Task input:
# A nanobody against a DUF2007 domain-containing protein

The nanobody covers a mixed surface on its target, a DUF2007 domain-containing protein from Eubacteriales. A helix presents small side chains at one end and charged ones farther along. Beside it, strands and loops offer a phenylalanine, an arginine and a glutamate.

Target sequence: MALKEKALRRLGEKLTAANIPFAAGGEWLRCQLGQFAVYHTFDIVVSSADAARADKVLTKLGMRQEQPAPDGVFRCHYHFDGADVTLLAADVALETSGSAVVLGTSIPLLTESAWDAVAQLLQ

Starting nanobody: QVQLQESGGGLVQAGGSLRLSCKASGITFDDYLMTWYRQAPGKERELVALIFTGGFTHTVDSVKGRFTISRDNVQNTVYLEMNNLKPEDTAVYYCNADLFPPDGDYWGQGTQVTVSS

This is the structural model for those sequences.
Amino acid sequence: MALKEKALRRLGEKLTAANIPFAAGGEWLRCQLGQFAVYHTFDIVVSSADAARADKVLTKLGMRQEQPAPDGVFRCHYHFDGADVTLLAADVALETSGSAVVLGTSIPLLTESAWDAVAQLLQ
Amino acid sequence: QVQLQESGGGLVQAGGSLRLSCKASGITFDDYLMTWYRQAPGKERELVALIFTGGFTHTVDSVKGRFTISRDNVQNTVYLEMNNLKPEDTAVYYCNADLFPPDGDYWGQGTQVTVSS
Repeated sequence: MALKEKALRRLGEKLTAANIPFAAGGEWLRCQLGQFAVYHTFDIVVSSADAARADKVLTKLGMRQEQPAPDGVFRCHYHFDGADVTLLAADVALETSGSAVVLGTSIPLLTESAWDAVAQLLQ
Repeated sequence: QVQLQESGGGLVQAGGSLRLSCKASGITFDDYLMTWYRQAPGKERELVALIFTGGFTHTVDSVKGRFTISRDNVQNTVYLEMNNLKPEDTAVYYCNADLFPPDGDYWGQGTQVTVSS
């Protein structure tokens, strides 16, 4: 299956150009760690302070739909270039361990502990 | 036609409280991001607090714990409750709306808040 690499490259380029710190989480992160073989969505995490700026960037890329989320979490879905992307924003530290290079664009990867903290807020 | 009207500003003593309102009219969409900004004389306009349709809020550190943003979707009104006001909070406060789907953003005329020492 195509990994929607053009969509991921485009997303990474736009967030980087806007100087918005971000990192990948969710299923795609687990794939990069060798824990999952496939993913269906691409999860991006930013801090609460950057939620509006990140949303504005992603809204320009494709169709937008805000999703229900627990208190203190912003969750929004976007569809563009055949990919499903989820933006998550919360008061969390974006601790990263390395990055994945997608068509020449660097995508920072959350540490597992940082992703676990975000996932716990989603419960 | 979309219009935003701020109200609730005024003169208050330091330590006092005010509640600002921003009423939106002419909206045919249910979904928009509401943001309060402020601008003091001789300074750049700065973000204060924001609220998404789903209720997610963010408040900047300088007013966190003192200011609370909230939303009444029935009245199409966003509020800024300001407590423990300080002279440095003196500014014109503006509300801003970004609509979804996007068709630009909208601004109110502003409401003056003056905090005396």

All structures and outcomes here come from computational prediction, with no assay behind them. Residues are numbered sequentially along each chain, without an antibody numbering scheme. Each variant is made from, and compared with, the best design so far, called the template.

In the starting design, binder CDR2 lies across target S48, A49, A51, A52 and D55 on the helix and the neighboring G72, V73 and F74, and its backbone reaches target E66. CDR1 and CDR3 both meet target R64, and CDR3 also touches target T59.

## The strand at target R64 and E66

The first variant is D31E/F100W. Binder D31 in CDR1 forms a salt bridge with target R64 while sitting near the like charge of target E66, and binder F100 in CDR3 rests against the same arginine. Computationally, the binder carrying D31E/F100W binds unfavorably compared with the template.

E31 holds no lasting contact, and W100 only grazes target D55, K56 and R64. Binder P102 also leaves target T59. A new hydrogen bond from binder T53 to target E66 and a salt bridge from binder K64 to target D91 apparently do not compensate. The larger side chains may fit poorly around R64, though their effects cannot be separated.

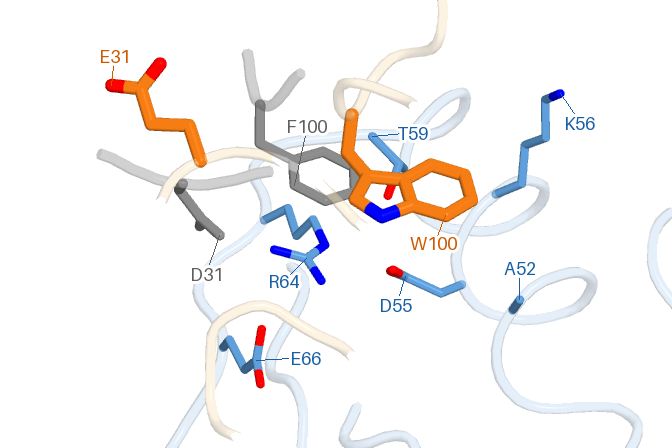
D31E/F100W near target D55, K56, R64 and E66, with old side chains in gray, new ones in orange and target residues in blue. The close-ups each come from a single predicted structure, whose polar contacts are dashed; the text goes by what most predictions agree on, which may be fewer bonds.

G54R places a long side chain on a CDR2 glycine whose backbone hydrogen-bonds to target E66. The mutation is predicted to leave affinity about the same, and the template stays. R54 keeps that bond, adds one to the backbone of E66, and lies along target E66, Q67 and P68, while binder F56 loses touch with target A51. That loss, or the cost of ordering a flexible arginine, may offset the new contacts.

Exercise details: Would you mind returning each entry above word for word, skipping the images?

Solved exercise:
# A nanobody against a DUF2007 domain-containing protein

The nanobody covers a mixed surface on its target, a DUF2007 domain-containing protein from Eubacteriales. A helix presents small side chains at one end and charged ones farther along. Beside it, strands and loops offer a phenylalanine, an arginine and a glutamate.

Target sequence: MALKEKALRRLGEKLTAANIPFAAGGEWLRCQLGQFAVYHTFDIVVSSADAARADKVLTKLGMRQEQPAPDGVFRCHYHFDGADVTLLAADVALETSGSAVVLGTSIPLLTESAWDAVAQLLQ

Starting nanobody: QVQLQESGGGLVQAGGSLRLSCKASGITFDDYLMTWYRQAPGKERELVALIFTGGFTHTVDSVKGRFTISRDNVQNTVYLEMNNLKPEDTAVYYCNADLFPPDGDYWGQGTQVTVSS

This is the structural model for those sequences.
Amino acid sequence: MALKEKALRRLGEKLTAANIPFAAGGEWLRCQLGQFAVYHTFDIVVSSADAARADKVLTKLGMRQEQPAPDGVFRCHYHFDGADVTLLAADVALETSGSAVVLGTSIPLLTESAWDAVAQLLQ
Amino acid sequence: QVQLQESGGGLVQAGGSLRLSCKASGITFDDYLMTWYRQAPGKERELVALIFTGGFTHTVDSVKGRFTISRDNVQNTVYLEMNNLKPEDTAVYYCNADLFPPDGDYWGQGTQVTVSS
Repeated sequence: MALKEKALRRLGEKLTAANIPFAAGGEWLRCQLGQFAVYHTFDIVVSSADAARADKVLTKLGMRQEQPAPDGVFRCHYHFDGADVTLLAADVALETSGSAVVLGTSIPLLTESAWDAVAQLLQ
Repeated sequence: QVQLQESGGGLVQAGGSLRLSCKASGITFDDYLMTWYRQAPGKERELVALIFTGGFTHTVDSVKGRFTISRDNVQNTVYLEMNNLKPEDTAVYYCNADLFPPDGDYWGQGTQVTVSS
């Protein structure tokens, strides 16, 4: 299956150009760690302070739909270039361990502990 | 036609409280991001607090714990409750709306808040 690499490259380029710190989480992160073989969505995490700026960037890329989320979490879905992307924003530290290079664009990867903290807020 | 009207500003003593309102009219969409900004004389306009349709809020550190943003979707009104006001909070406060789907953003005329020492 195509990994929607053009969509991921485009997303990474736009967030980087806007100087918005971000990192990948969710299923795609687990794939990069060798824990999952496939993913269906691409999860991006930013801090609460950057939620509006990140949303504005992603809204320009494709169709937008805000999703229900627990208190203190912003969750929004976007569809563009055949990919499903989820933006998550919360008061969390974006601790990263390395990055994945997608068509020449660097995508920072959350540490597992940082992703676990975000996932716990989603419960 | 979309219009935003701020109200609730005024003169208050330091330590006092005010509640600002921003009423939106002419909206045919249910979904928009509401943001309060402020601008003091001789300074750049700065973000204060924001609220998404789903209720997610963010408040900047300088007013966190003192200011609370909230939303009444029935009245199409966003509020800024300001407590423990300080002279440095003196500014014109503006509300801003970004609509979804996007068709630009909208601004109110502003409401003056003056905090005396």

All structures and outcomes here come from computational prediction, with no assay behind them. Residues are numbered sequentially along each chain, without an antibody numbering scheme. Each variant is made from, and compared with, the best design so far, called the template.

In the starting design, binder CDR2 lies across target S48, A49, A51, A52 and D55 on the helix and the neighboring G72, V73 and F74, and its backbone reaches target E66. CDR1 and CDR3 both meet target R64, and CDR3 also touches target T59.

## The strand at target R64 and E66

The first variant is D31E/F100W. Binder D31 in CDR1 forms a salt bridge with target R64 while sitting near the like charge of target E66, and binder F100 in CDR3 rests against the same arginine. Computationally, the binder carrying D31E/F100W binds unfavorably compared with the template.

E31 holds no lasting contact, and W100 only grazes target D55, K56 and R64. Binder P102 also leaves target T59. A new hydrogen bond from binder T53 to target E66 and a salt bridge from binder K64 to target D91 apparently do not compensate. The larger side chains may fit poorly around R64, though their effects cannot be separated.

D31E/F100W near target D55, K56, R64 and E66, with old side chains in gray, new ones in orange and target residues in blue. The close-ups each come from a single predicted structure, whose polar contacts are dashed; the text goes by what most predictions agree on, which may be fewer bonds.

G54R places a long side chain on a CDR2 glycine whose backbone hydrogen-bonds to target E66. The mutation is predicted to leave affinity about the same, and the template stays. R54 keeps that bond, adds one to the backbone of E66, and lies along target E66, Q67 and P68, while binder F56 loses touch with target A51. That loss, or the cost of ordering a flexible arginine, may offset the new contacts.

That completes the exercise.